AIM OF THE EXERCISE: Across the lines of the records below, how many have the string "calculation" in them? Answer with the number alone.
[RECORDS SUPPLIED — start]
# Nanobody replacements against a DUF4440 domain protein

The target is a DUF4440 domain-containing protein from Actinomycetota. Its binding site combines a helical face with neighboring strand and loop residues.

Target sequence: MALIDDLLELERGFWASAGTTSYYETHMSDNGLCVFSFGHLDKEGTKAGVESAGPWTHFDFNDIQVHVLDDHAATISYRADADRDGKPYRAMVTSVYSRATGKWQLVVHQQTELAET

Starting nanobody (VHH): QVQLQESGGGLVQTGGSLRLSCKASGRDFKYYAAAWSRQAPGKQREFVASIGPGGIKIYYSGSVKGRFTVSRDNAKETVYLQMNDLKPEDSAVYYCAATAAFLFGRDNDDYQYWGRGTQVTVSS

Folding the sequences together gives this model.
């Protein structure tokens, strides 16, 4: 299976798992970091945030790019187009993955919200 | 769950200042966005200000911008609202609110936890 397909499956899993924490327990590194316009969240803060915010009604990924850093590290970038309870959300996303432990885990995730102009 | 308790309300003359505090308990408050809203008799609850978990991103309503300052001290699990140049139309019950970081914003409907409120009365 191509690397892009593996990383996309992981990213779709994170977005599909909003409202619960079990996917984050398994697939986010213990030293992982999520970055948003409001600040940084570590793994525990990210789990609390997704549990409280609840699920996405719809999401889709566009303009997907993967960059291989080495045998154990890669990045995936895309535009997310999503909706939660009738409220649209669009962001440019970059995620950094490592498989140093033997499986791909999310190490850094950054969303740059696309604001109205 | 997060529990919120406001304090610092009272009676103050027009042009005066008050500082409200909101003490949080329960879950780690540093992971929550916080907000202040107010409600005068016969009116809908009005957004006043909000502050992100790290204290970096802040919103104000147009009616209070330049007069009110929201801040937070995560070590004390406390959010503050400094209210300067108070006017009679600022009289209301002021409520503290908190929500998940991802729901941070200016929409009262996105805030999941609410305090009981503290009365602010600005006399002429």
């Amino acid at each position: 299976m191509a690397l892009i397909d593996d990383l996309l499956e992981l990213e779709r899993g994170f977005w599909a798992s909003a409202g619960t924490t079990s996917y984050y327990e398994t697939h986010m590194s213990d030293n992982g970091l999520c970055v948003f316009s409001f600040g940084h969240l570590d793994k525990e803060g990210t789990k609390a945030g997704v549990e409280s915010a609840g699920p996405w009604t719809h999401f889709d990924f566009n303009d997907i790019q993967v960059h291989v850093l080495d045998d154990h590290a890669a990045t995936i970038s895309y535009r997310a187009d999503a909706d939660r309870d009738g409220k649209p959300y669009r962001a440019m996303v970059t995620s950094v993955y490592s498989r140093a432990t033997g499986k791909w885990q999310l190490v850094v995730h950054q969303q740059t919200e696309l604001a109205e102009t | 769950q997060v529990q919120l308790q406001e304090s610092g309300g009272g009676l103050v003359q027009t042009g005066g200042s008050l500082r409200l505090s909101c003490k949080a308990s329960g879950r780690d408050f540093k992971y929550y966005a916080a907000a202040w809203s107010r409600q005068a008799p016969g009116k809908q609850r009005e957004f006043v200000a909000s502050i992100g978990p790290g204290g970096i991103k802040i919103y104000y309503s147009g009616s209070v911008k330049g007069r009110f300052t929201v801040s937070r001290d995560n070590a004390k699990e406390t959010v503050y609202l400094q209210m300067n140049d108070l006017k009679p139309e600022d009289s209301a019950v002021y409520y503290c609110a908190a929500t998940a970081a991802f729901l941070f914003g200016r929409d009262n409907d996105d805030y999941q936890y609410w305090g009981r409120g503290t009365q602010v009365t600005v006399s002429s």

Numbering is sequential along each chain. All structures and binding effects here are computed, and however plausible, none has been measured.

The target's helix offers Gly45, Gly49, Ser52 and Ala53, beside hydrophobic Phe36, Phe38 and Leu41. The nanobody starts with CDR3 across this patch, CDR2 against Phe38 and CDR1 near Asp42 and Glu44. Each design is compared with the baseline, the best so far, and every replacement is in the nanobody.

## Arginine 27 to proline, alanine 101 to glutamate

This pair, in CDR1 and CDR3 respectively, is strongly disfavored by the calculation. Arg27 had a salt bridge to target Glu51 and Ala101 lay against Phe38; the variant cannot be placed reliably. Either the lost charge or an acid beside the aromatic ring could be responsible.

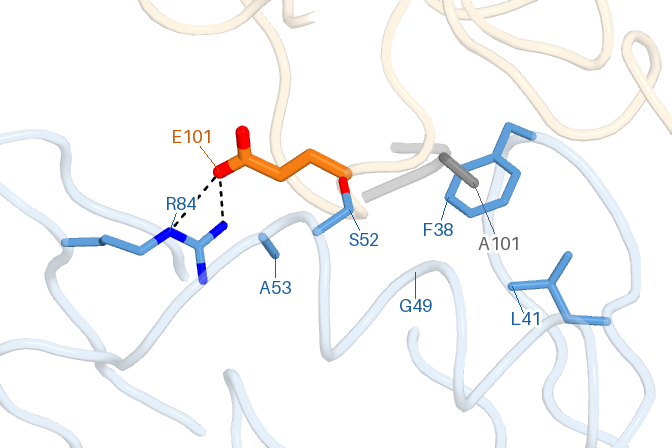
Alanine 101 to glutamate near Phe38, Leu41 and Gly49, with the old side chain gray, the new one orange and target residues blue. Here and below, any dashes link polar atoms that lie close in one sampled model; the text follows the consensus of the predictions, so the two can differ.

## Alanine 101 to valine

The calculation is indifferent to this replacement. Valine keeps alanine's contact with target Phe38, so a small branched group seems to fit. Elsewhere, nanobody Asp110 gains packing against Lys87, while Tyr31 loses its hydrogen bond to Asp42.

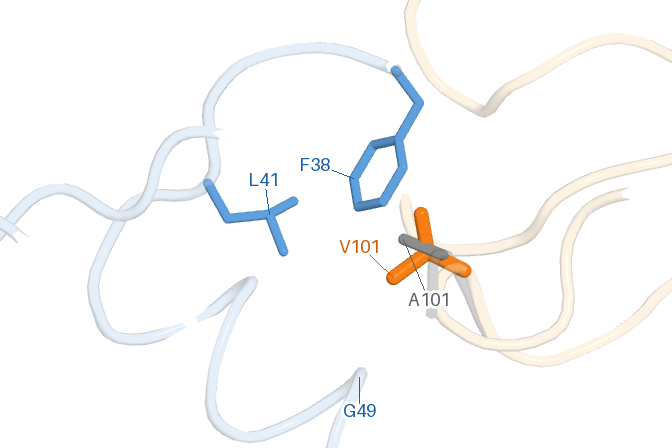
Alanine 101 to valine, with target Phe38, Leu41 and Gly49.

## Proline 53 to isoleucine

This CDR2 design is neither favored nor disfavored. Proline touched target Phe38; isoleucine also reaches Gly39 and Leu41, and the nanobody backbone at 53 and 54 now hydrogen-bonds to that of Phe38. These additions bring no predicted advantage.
[RECORDS SUPPLIED — finish]
RESPONSE AREA: 2